Chairman of the Committee for Public Security at the Council of Ministers
- In office 14 December 1954 – 30 March 1956
- Preceded by: Position established
- Succeeded by: Edmund Pszczółkowski

Deputy Prime Minister of the Republic of Poland
- In office 21 November 1952 – 18 March 1954
- Prime Minister: Bolesław Bierut

Personal details
- Born: 10 October 1908 Oblasy, Congress Poland, Russian Empire (now Poland)
- Died: 17 October 1976 (aged 68) Warsaw, Polish People's Republic
- Party: KPP PPR PZPR
- Other political affiliations: Communist Party of Poland (Mijal)

= Władysław Dworakowski =

Polish politician (1908–1976)

Władysław Dworakowski (10 September 1908 – 17 November 1976) was a Polish communist politician and statesman.

== Biography ==
Dworakowski was born in to a poor peasant family in the Lublin Governorate. He was a locksmith by profession and was active in the workers's movement. Dworakowski joined the Young Communist League of Poland in 1931 and later the Communist Party of Poland in 1934 and was a member of the party until its dissolution in 1938.

In 1941-1942 he was a member of the Association of Friends of the Soviet Union and later joined the Polish Workers' Party (PPR) shortly after its foundation. He was member of the anti-Nazi resistance in Poland and was a soldier in Gwardia Ludowa and also participated in the Warsaw Uprising.

After World War II he was a high ranking functionary in the PPR and later the Polish United Workers' Party (PZPR). He was the secretary of the Central Committee and the Party District Committees in Gdańsk, Warsaw and Łódź. From November 1952 to March 1954 Dworakowski was Deputy Prime Minister of the People's Republic of Poland in the government of Bolesław Bierut. At the Second Party Congress in 1954, he became a member of the Politburo of the Central Committee and at the same time Secretary of the Central Committee of the PZPR.

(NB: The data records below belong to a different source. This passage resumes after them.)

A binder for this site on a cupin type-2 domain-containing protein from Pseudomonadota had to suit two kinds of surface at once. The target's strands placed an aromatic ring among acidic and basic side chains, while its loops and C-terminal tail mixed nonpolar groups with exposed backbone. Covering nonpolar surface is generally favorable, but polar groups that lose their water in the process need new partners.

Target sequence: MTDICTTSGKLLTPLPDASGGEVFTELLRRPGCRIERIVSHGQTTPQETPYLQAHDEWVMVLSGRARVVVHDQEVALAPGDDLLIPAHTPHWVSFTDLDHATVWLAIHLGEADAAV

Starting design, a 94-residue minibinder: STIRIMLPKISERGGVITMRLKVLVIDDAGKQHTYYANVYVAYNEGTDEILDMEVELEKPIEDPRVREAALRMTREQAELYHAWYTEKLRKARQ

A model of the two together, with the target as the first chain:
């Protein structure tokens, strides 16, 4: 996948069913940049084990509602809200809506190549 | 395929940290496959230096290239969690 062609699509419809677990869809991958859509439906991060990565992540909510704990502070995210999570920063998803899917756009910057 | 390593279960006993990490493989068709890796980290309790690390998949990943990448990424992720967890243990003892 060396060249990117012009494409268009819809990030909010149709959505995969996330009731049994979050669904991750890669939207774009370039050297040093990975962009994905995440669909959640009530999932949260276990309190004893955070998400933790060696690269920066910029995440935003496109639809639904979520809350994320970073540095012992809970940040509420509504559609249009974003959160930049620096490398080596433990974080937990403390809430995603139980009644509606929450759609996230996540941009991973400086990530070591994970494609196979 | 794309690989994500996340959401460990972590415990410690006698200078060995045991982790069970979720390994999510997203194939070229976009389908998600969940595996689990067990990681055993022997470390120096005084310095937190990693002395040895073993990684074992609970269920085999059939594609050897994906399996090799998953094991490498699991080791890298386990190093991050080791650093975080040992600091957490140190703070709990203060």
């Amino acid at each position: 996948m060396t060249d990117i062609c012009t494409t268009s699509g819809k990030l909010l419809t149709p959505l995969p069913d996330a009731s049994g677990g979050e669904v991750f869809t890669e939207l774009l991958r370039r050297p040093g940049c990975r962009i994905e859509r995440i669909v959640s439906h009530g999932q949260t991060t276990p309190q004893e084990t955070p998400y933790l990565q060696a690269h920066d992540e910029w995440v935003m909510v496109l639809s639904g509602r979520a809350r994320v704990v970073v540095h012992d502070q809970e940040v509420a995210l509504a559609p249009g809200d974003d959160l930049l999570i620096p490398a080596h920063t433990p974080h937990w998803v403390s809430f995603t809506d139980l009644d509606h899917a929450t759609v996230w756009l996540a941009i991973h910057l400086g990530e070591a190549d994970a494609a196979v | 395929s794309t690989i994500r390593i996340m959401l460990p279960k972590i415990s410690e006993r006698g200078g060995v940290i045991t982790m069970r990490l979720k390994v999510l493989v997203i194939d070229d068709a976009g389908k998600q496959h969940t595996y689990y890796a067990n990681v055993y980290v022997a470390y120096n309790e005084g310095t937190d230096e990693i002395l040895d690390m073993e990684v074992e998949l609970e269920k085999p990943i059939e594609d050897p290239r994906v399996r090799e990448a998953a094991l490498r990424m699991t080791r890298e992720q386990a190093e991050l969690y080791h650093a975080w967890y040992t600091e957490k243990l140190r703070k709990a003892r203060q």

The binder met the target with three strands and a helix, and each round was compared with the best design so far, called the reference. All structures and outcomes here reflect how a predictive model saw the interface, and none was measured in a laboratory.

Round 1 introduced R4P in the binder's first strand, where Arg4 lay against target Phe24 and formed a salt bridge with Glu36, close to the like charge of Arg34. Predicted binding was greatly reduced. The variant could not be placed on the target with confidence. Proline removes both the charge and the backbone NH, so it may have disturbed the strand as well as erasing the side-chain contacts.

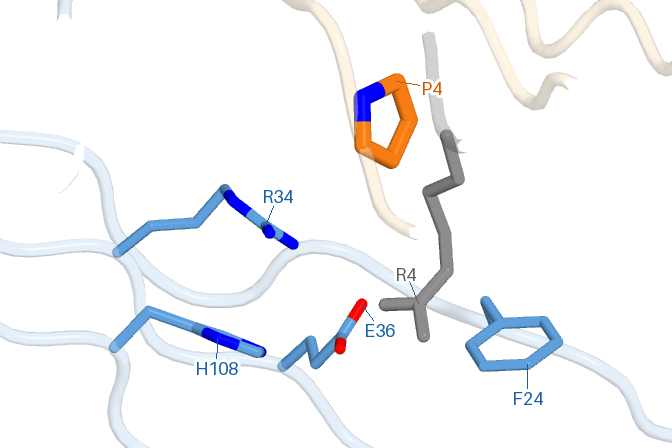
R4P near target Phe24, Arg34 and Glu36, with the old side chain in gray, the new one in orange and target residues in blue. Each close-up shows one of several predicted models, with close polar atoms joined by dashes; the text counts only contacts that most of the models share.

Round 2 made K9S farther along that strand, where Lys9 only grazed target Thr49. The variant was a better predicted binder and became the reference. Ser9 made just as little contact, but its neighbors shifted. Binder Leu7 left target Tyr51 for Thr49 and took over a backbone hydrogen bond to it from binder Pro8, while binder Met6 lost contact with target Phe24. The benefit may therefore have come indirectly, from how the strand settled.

In 1951 Dworakowski expressed condemnation of Władysław Gomułka's "polonization policy", which disregarded communist doctrines, and accused Gomułka: "Full of hatred for the Soviet Union, Gomułka led an action through which our working masses were to be won over to the bourgeoisie and the large bourgeois landowners". He was among the people responsible Gomułka's arrest.

In December 1954 the Ministry of Public Security was disbanded and its functions were divided in to two different committees and Dworakowski became the chairman of Committee for Public Security (KdsBP).

After the Polish October, Dworakowski was one of the politicians who were against the Gomułka reforms and eventually created the Natolinian faction alongside other party hardliners. Eventually the Natolins lost the power struggle within the PZPR, and Dworakowski who was one of the most outspoken members of the faction was significantly demoted within the party and lost his membership in the Politburo in 1956.

In 1959, Dworakowski left the party and returned to his profession as a locksmith. Later he joined Kazimierz Mijal's Communist Party of Poland and was involved in underground activity for the party.

Władysław Dworakowski died in 1971 at the age of 68 and despite his stance against the PZPR received a state funeral. He was buried at the Powązki Military Cemetery.